Costa Rica: country with the lowest inflation in the OECD, seven times below the average

Costa Rica: country with the lowest inflation in the OECD, seven times below the average

Costa Rica was the country of the OECD with the year-on-year rate of inflation lower, 0.9% compared to 6.5% on average, and this in a general context of slowdown in prices, marked above all by the fall in energy prices.

Inflation in Costa Rica fell significantly in May, after the 2.4% in April, thus becoming the only one of the 38 members to rank below the bar for 1%according to data published on Tuesday by the Organization for Economic Cooperation and Development (OECD).

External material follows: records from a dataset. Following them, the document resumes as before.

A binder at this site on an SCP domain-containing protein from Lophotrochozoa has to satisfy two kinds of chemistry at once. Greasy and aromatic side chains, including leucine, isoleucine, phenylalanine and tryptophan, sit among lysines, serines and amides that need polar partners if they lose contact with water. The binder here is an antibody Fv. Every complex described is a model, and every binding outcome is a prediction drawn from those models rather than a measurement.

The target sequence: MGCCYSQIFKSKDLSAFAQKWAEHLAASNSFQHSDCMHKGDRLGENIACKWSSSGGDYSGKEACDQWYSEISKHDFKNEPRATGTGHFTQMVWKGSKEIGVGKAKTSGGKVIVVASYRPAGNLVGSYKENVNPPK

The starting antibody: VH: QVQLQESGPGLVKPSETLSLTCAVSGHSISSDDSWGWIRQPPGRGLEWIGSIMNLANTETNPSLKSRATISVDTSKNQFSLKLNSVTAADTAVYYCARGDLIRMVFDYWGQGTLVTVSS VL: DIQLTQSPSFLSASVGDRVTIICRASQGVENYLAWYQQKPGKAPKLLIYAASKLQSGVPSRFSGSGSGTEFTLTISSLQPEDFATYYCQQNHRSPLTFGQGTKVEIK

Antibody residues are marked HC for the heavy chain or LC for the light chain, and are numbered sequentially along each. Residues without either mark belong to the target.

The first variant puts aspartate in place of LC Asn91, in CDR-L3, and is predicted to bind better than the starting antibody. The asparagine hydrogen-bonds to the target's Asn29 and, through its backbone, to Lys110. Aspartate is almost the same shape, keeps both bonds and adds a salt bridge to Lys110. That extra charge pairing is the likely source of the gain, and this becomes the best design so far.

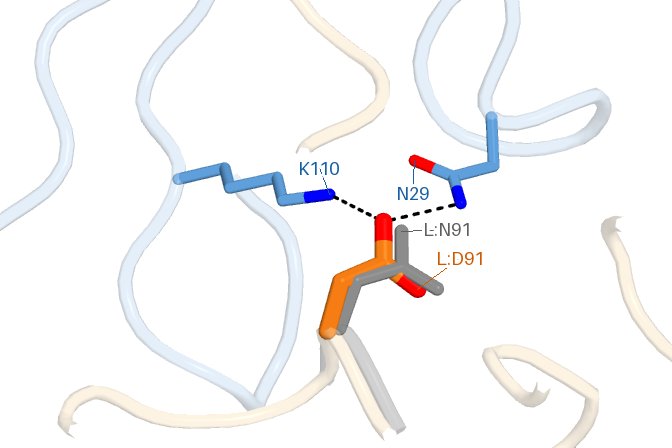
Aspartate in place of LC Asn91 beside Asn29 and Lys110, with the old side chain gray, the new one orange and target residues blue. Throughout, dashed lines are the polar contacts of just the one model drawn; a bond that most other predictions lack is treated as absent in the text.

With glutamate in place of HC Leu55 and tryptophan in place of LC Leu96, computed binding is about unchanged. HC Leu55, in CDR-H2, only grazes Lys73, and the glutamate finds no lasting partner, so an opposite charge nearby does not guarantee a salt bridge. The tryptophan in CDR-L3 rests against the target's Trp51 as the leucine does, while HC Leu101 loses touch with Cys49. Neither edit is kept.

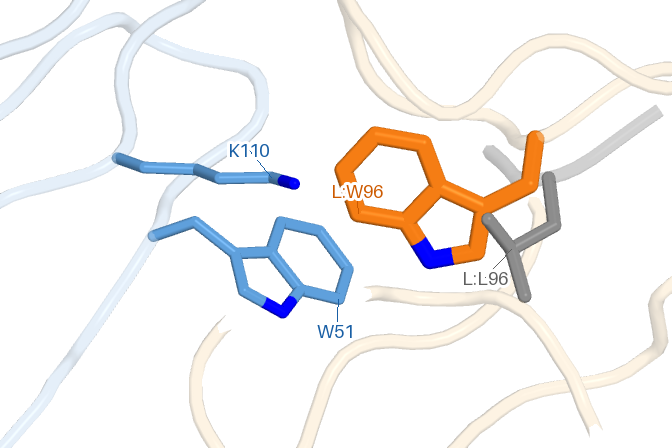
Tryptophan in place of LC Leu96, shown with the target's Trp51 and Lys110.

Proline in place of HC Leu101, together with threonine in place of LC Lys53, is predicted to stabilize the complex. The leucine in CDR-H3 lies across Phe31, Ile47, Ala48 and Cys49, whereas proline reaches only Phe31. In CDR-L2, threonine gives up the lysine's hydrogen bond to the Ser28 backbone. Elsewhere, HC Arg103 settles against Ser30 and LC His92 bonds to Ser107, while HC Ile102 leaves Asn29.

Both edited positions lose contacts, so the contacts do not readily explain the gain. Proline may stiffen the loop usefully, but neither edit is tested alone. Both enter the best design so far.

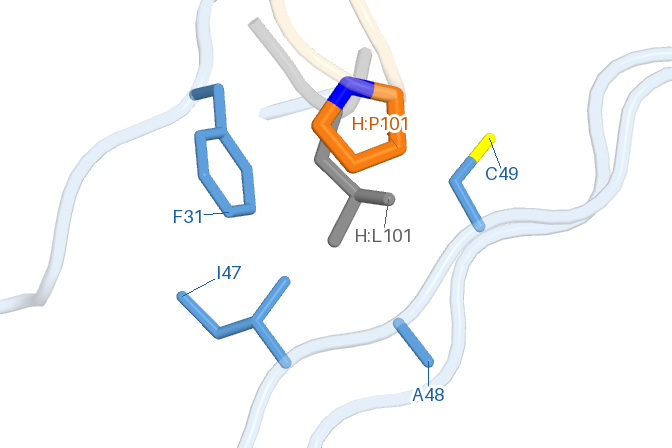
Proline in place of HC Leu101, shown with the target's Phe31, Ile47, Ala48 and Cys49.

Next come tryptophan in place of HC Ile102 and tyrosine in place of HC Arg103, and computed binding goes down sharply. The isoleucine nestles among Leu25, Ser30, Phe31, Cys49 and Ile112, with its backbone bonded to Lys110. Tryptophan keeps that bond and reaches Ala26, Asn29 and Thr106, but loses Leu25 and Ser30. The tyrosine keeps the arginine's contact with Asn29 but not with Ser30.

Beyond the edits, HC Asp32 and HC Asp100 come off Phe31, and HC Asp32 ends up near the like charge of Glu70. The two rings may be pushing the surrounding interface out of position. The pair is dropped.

Those who came closest were Switzerland (2.2%)Greece (2.8%)denmark (2.9%)Spain (3.2%)Japan (3.2%) and South Korea (3.3%).

The drop in inflation in May in Costa Rica was much more marked than in the organization as a whole, where it went from 7.4% in April to the aforementioned 6.5% in May, which is in any case the lowest level since December 2021.

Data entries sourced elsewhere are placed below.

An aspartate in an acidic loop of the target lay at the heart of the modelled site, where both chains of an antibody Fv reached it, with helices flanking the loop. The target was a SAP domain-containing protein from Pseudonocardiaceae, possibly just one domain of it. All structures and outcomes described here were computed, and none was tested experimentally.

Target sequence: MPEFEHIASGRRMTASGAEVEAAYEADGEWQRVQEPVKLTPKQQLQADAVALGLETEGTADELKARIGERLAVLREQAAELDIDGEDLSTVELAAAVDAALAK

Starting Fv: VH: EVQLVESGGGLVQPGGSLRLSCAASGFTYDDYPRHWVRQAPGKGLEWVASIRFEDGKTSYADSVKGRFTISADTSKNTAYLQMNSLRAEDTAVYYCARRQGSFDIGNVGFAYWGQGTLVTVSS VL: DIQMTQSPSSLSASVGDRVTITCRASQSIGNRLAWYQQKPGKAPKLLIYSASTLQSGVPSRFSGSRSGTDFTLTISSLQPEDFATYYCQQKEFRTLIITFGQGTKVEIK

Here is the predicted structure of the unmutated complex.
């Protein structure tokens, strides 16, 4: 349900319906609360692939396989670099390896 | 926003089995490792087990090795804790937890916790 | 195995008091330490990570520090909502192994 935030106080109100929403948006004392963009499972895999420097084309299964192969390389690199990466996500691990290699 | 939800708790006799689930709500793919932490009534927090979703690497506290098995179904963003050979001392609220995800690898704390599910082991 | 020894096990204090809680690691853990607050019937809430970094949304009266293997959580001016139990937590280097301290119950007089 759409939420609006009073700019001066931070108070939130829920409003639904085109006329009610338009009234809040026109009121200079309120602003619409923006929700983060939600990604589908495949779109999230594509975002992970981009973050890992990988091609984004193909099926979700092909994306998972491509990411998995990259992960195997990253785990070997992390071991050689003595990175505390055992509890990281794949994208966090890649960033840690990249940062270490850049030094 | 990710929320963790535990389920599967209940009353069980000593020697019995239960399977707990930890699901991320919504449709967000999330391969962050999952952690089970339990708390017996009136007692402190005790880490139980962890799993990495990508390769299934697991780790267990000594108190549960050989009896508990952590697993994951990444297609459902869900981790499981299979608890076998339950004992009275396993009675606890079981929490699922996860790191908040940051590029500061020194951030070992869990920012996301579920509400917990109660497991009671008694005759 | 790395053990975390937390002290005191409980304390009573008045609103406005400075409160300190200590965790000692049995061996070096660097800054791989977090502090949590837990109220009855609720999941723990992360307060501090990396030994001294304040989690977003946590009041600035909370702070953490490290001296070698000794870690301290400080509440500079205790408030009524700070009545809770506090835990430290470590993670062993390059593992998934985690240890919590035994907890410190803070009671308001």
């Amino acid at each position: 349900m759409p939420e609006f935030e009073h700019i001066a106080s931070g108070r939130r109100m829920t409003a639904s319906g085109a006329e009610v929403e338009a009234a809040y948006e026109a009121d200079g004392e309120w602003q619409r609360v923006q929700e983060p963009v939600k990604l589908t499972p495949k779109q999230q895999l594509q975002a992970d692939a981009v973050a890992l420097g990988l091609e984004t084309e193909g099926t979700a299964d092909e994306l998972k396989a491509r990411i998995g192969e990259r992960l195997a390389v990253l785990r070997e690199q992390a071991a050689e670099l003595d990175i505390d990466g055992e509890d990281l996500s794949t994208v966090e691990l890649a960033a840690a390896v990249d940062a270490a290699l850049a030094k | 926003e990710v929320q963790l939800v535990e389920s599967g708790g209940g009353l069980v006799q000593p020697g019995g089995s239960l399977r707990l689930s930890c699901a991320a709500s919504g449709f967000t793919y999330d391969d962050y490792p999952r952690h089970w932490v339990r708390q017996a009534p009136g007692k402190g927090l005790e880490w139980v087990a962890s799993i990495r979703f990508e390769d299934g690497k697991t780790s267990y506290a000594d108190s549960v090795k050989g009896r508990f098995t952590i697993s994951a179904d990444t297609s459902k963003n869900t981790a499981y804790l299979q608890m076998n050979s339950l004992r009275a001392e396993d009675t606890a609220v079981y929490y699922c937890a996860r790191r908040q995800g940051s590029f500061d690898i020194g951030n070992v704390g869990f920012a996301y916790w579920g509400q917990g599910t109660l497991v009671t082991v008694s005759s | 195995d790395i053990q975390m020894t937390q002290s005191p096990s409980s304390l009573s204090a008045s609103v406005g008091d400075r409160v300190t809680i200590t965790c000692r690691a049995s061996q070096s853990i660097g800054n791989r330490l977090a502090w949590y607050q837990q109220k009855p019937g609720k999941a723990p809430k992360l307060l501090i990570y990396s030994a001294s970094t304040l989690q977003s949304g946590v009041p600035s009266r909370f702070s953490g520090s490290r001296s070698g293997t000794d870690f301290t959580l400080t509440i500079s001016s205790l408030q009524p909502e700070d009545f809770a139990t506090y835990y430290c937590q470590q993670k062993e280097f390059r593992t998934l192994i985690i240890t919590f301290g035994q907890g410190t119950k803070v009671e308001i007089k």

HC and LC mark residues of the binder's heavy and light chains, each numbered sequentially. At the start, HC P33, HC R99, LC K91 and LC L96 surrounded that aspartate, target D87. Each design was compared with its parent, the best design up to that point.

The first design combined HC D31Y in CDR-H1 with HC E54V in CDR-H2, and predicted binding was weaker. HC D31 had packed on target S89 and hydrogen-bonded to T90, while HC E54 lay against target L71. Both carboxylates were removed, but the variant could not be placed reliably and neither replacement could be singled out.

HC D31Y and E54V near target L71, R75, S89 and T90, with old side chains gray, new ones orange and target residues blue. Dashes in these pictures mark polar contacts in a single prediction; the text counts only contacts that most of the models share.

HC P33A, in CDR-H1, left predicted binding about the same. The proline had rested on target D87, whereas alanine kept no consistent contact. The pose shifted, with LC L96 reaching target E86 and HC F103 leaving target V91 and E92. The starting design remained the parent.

The main factor in this reduction was energy, which became cheaper by 5.1% between May 2022 and May 2023, when the year-on-year evolution a month earlier had been slightly bullish (0.7%).

At the other extreme of Costa Rica, the highest inflation figures of the OECD countries in May occurred in Turkey (39.6%)Hungary (21.5%), Poland (13%), Colombia (12.4%)Latvia (12.1%)Slovakia (11.9%)Lithuania (11.7%) and Czech Republic (11.1%).

In that month it only progressed in the Netherlands (at 6.1%), in Norway (at 6.7%) and in the United Kingdom (at 7.9%).

Beyond the OECD, among the members of the G20 (a group of countries with the most developed and emerging economies) Argentina once again stood out with skyrocketing inflation, which in May rose to 114.2%after the 108.8% in April.

In the G20 as a whole, inflation fell to 5.9% in May, six tenths less than in April.